There are more and less warlike nations. It depends on the national character (the main inclinations of a nation). In turn, it has been forged historically - on the basis, above all, of religion and the collective gene pool. For example, Ukrainians and Russians are brave, Arabs the most so; Chinese are industrious and persistent, Americans innovative and organised, and Poles battle-hardened but anarchistic. Of course, each nation has many inclinations which oscillate according to living conditions. The latter are the domain of Grace (or chance - as you prefer). 

There are eight billion of us on Earth. That is a “miscellaneous” eight billion, so much blood will be shed, yes. The world of Islam is the most eager for this blood shedding today, and it is rightly feared. Nevertheless, something worse is looming on the horizon - a Gulag brought about by modern technology. The followers of Muhammad are not capable of this. But then there are the Chinese, who may not be particularly bloodthirsty, but are ruthless. Nor do they value freedom. This is what I fear most. Moreover, therein lies the unheard-of danger - that Russia will not permanently conspire with China. Russia must be dragged to the side of the West (after defeating it in the war with Ukraine, of course). I know how unbelievable it sounds today; the Russians would have to demolish Lupianka like the Bastille. However, I believe in Christian civilisation; it is the only ray of optimism. That is why wars also bring hope. Because when they cease entirely, “the world of tribes or herds will end, and the world of termite mound will begin” (these are some of the last words of Bogusław Wolniewicz). The queen will probably be Chinese, and we will become workers with strictly defined functions. Let us conclude in Roman terms: Si vis pacem, para bellum (“If you want peace, prepare for war”).

 

 


[1] S. Lem, 2006, web conference.

[2] L. Kołakowski, O przemocy, [in], Mini wykłady o maxi sprawach. Kraków 2009, p. 74-75.

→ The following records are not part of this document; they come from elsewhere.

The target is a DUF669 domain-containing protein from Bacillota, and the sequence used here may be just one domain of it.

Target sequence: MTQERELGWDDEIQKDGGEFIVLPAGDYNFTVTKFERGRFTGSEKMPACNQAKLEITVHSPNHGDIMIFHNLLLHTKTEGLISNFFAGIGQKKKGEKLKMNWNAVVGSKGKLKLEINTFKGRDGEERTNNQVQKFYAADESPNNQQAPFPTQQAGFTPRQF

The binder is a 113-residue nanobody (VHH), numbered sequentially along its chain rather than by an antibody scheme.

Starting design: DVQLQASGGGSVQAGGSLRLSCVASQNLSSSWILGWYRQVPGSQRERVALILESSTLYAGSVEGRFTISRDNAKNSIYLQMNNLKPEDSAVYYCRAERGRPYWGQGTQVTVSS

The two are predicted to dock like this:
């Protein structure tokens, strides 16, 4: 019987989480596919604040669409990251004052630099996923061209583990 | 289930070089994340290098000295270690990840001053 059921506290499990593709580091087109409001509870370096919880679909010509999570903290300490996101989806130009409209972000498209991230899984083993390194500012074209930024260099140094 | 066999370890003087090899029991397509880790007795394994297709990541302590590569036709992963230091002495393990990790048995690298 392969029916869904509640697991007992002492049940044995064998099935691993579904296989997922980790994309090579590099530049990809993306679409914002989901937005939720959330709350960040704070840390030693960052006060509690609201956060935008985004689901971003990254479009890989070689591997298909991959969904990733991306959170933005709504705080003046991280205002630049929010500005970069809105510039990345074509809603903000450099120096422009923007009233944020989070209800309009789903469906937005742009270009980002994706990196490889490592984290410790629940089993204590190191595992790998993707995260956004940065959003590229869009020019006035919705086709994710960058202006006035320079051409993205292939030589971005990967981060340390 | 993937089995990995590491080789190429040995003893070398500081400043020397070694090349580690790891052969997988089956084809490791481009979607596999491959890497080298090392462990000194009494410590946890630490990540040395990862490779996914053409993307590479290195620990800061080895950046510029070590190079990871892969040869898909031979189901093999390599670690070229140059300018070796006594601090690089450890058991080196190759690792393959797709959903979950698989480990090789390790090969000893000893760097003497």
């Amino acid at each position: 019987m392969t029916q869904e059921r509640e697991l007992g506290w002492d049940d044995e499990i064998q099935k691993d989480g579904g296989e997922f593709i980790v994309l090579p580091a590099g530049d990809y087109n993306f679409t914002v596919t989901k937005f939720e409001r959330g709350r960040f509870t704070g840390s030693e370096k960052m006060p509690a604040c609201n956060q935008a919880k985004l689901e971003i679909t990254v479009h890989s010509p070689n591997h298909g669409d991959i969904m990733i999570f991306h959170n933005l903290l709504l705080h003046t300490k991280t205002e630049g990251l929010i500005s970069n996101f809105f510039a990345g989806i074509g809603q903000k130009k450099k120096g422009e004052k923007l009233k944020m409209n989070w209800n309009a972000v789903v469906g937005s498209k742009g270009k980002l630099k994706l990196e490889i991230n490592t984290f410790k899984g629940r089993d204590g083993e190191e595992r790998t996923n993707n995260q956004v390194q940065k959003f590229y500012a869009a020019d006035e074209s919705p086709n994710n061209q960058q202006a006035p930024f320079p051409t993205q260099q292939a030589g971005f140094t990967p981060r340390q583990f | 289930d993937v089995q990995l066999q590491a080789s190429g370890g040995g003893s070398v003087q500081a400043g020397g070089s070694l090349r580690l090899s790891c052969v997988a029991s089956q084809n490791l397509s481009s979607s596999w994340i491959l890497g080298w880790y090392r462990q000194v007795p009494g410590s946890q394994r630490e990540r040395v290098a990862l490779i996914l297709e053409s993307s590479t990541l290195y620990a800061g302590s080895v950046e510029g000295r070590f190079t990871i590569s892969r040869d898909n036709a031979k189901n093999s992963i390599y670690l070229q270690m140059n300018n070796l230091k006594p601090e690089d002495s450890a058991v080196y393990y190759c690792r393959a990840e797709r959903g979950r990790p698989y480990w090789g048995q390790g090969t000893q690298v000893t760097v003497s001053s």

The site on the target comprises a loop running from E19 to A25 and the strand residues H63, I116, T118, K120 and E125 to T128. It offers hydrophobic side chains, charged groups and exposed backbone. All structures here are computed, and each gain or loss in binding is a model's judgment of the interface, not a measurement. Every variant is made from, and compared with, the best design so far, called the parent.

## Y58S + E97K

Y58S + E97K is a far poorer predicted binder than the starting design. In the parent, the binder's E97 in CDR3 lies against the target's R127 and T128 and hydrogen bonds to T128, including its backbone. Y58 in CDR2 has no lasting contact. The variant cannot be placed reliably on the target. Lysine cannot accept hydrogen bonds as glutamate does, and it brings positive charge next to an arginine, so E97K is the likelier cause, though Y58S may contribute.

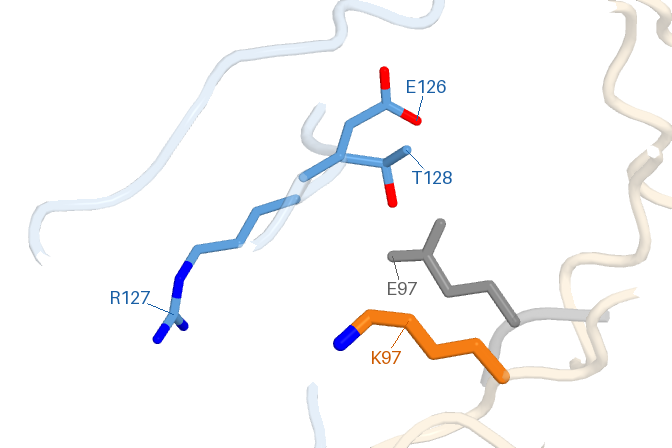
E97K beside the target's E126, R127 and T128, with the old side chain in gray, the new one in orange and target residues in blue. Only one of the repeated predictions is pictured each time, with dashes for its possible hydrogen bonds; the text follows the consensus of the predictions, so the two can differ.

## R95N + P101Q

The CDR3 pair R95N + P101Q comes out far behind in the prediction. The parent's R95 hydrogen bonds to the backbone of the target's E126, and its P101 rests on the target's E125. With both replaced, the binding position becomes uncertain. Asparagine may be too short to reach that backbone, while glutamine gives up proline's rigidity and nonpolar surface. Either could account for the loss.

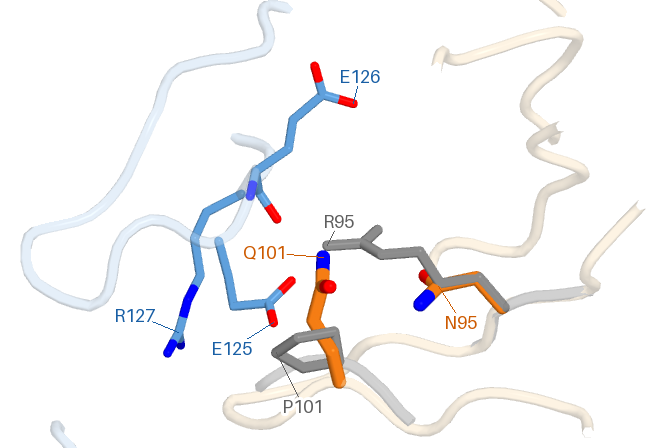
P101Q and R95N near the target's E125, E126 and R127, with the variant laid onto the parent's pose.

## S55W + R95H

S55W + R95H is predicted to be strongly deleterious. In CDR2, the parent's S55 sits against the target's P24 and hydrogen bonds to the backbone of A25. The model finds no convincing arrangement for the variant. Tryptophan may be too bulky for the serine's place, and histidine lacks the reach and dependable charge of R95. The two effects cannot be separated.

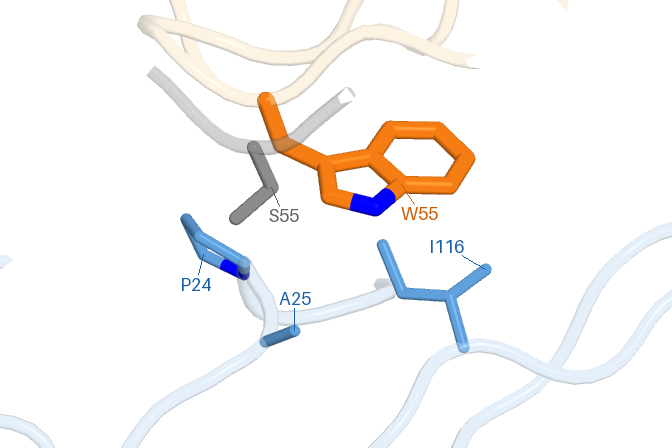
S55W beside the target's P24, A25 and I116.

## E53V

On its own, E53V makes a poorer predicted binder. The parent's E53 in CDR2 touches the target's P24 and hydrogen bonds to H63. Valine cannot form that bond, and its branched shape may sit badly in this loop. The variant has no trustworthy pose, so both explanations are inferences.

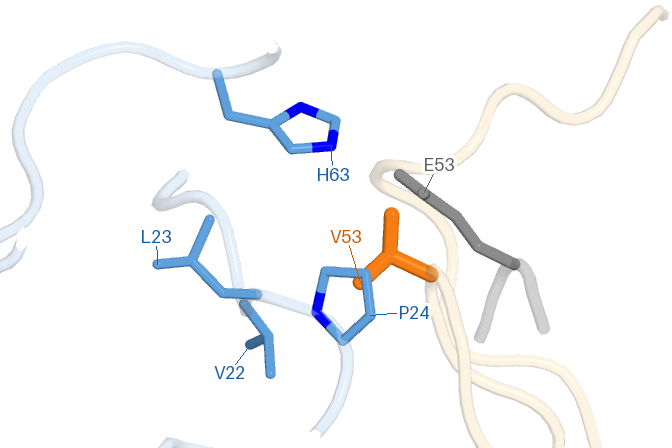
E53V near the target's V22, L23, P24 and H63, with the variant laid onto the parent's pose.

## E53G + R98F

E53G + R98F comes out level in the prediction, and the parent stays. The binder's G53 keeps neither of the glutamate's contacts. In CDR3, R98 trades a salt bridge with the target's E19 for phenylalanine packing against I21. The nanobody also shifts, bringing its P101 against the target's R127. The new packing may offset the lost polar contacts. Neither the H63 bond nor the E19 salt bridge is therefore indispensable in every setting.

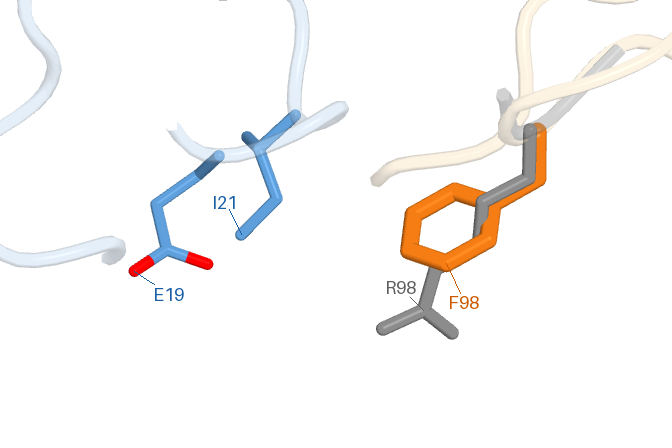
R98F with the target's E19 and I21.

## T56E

[3] cf. H. Elzenberg, Naród i wojna, „Etyka”, t. 25/ 1990 (selection from manuscripts and edited by Z. Musiał), p. 73-74; cf. U. Schrade, Międzywojenna polska myśl narodowa. Kraków 2004, p. 46-71.

[4] J. de Maistre, Wieczory petersburskie, translated by M. Bucholc, Warszawa 2011, p. 254.

[5] cf. J. M. Bocheński, Założenia etyki wojskowej, [in], Katastrofa pacyfizmu. (Antyk) Lublin, Śląsk, Warszawa 1989, p. 13-21.

[6] Arystoteles, Polityka, ks. VII, 1334a, [in]: Dzieła wszystkie, t.6., Warszawa 2001, p. 207 (translated by L. Piotrowicz).

[7] H. Elzenberg, Naród i wojna, op. cit., s. 75.

[8] J. de Maistre, Wieczory petersburskie, op. cit., p. 253 (cf. the entire Rozmowa siódma).

[9] cf. L. Gumplowicz, System socjologii. Warszawa 2013 (cf. especially from Book III – Żywioły społeczne i związki ich ustrojowe, from p. 217 to 388.

[10] A. de Tocqueville, O demokracji w Ameryce, translated by M. Król. Warszawa 1976, p. 443.

[11] cf. I. Kant, Rozprawy z filozofii historii, translated by T. Kupś et alia. Kęty 2005, p. 34.

[12] cf. J. de Maistre, op. cit., p. 251.

[13] J. M. Bocheński, Wspomnienia. Komorów 2008 (1994), p. 19; also 247.